Sports venue in Medellín, Colombia

Atanasio Girardot Sports Complex (officially Unidad Deportiva Atanasio Girardot) is a sports complex located in Medellín, Colombia. The complex includes Estadio Atanasio Girardot, Medellín Sports Coliseum, Luis Alberto Villegas Stadium, and Alfonso Galvis Duque Stadium.

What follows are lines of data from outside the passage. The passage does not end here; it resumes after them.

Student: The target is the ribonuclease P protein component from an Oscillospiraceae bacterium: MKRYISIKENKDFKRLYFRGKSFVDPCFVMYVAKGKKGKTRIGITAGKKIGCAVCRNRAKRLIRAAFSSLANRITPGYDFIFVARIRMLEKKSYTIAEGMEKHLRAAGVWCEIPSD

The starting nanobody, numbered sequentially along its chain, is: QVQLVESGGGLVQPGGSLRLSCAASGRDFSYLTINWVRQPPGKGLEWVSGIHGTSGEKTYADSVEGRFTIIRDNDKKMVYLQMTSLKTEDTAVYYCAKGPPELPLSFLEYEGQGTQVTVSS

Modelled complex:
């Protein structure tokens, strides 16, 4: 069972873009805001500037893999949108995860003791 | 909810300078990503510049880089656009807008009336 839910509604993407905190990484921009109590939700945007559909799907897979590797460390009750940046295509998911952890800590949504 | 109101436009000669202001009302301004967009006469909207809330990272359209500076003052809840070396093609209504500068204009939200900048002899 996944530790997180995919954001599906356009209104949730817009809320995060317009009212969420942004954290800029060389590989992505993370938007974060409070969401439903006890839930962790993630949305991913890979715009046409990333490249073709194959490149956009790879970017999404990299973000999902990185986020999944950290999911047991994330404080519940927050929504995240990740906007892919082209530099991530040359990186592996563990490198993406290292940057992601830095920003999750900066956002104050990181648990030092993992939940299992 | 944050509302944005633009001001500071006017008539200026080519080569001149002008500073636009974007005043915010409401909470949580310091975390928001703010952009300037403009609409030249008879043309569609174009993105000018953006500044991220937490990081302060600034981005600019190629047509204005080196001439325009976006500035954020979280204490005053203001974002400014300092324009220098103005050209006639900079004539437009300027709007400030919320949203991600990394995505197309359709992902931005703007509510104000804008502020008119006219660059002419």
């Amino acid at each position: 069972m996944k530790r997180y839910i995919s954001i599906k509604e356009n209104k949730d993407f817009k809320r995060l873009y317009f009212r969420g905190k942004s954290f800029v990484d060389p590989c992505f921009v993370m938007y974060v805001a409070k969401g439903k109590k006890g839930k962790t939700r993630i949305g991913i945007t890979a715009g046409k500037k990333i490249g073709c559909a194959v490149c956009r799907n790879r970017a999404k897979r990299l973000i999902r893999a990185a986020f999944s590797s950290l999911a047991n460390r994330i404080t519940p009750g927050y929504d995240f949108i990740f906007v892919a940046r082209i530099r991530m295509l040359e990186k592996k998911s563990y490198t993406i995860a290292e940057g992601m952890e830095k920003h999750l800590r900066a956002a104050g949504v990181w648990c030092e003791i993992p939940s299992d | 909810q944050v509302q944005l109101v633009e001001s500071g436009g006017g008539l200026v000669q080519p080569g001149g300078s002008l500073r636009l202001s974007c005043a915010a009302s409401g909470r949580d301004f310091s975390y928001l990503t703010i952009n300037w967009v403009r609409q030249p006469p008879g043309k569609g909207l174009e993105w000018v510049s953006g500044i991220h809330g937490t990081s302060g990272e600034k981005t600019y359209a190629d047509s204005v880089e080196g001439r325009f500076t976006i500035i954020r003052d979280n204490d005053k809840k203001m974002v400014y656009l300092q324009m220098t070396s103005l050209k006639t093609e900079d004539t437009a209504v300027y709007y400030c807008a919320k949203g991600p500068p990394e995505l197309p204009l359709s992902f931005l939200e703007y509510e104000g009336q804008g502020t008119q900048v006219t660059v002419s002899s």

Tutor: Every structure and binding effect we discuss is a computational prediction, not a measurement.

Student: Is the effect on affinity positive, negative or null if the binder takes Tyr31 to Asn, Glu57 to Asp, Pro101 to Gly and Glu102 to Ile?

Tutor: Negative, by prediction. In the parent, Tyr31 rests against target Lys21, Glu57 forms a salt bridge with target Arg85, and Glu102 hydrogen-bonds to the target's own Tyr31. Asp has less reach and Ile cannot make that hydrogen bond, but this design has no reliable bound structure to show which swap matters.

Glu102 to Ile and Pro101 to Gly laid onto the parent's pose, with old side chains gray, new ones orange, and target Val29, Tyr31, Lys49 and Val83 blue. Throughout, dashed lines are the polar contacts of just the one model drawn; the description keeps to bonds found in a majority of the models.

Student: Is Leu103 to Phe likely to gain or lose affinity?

== Atanasio Girardot Stadium ==
Estadio Atanasio Girardot (Atanasio Girardot Stadium), commonly referred to as El Atanasio, is currently used mostly for football matches by two teams, Atlético Nacional and Independiente Medellín, two of the most successful and popular football clubs from Colombia. Its current capacity is 44,826 which ranks as the third largest in the country behind Estadio Deportivo Cali and Estadio Metropolitano Roberto Meléndez. The stadium was named after Atanasio Girardot, a Colombian revolutionary leader who fought alongside Simón Bolívar.
== Medellín Sports Coliseum==

Medellin Sports Coliseum is a complex of five sports arenas: the Guillermo Gaviria Correa Coliseum for Martial Arts, the Jorge Valderrama Coliseum for Handball, the Jorge Hugo Giraldo Coliseum for Gymnastics, the Iván de Beodut Coliseum for Basketball, and the Yesid Santos Coliseum for Volleyball. The five gymnasiums were designed by Giancarlo Mazzanti and Plan B Architects. Three coliseums were renovated and two new coliseums were constructed in 18 months and with CO$50 million in preparation for the 2010 South American Games. The coliseum was built with wavy, sloped green roofs, and has an area of 493,000 square feet.

== Transport ==
The complex has its own station on line B of the Medellín Metro, which is named Estadio.